The 1901 autobiography of American Educator Booker T. Washington is titled Up from Slavery (1856–1915). Up from Slavery details Washington's life for more than forty years, from his time as a slave through his time as a schoolteacher and his role as the face of racial relations in the South. Through laborious, manual effort, a good education, and connections with admirable people, Washington advances in this text's social hierarchy. He emphasizes the value of education for the black community throughout the book as a practical strategy to improve racial relations in the South (particularly in the context of Reconstruction). Washington's conventional, non-confrontational message is essentially what the book is about, and it is backed by the example of his life. It is the story of Education, Industriousness, Humility, The people's capacity for change and Poverty among the black population.

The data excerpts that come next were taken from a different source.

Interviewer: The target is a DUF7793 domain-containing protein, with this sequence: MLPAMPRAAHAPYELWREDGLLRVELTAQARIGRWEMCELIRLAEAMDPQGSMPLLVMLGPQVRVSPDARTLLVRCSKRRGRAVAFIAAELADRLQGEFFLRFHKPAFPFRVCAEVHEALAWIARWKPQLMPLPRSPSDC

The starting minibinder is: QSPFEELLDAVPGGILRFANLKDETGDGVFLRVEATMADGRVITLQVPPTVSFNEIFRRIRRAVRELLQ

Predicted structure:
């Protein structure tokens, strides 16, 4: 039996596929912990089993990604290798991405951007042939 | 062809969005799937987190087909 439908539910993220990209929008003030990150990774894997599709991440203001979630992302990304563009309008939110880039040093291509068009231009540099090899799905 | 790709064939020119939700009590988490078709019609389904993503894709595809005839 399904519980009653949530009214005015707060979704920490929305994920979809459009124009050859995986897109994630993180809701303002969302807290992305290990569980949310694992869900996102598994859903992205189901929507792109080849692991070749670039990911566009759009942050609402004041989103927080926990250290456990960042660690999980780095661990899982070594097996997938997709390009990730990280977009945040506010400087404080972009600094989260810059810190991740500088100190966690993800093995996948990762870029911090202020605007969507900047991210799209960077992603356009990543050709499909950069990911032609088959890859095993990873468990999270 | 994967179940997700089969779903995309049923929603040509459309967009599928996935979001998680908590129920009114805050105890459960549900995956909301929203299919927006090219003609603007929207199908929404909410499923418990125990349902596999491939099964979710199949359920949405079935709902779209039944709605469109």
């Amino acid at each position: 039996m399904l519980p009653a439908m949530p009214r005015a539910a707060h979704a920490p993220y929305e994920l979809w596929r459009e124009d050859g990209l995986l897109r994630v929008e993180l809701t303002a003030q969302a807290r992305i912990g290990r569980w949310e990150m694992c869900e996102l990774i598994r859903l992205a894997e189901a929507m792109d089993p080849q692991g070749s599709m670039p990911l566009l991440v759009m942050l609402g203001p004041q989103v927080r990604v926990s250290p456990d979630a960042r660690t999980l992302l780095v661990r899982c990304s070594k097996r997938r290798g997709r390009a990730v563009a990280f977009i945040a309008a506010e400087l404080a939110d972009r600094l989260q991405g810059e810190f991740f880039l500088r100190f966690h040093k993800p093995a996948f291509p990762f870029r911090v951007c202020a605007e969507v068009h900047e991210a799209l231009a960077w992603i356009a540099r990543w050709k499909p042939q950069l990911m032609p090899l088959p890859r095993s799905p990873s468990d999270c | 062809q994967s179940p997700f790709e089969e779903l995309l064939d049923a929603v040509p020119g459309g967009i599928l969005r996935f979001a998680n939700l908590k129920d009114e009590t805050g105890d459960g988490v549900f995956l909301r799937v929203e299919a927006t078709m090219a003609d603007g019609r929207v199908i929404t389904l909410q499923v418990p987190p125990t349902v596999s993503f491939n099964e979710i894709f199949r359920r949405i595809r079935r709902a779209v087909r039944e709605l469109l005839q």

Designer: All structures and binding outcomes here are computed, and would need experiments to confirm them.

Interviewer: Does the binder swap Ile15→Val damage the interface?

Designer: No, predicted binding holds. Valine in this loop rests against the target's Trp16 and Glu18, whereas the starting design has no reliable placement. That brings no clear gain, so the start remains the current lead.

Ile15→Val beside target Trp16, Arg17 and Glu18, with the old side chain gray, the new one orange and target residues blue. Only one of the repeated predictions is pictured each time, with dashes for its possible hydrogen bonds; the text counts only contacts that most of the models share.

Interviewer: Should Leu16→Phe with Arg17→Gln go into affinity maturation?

American educator, novelist, orator, and advisor to multiple presidents of the United States were Booker Taliaferro Washington. As the son of an African-American slave named Jane, Booker T. Washington was born into slavery in Virginia in 1856. His family relocated to West Virginia after emancipation. He completed his studies at Hampton Normal and Agricultural Institute while he was young (now Hampton University). Washington spent several years earning money in West Virginia by working in coal mines and salt furnaces. He traveled east to Hampton Institute, a Virginia institution founded to provide education for freedmen and their descendants, where he also took a job to help pay for his studies. Later, in 1878, he enrolled in Wayland Seminary in Washington, D.C.
Washington had three marriages. He acknowledged the efforts made by all three of his wives at Tuskegee in his memoirs Up from Slavery.
After receiving a diagnosis of Bright's illness, Booker T. Washington, the founder of the Tuskegee Institute, passed away in 1915 at the age of 59. The illness was kidney inflammation, now known as nephritis. On November 14, 1915, soon after midnight, he boarded a train from New York to Tuskegee, where he passed away a few hours later. On November 17, 1915, he was buried, and close to 8,000 people showed up there.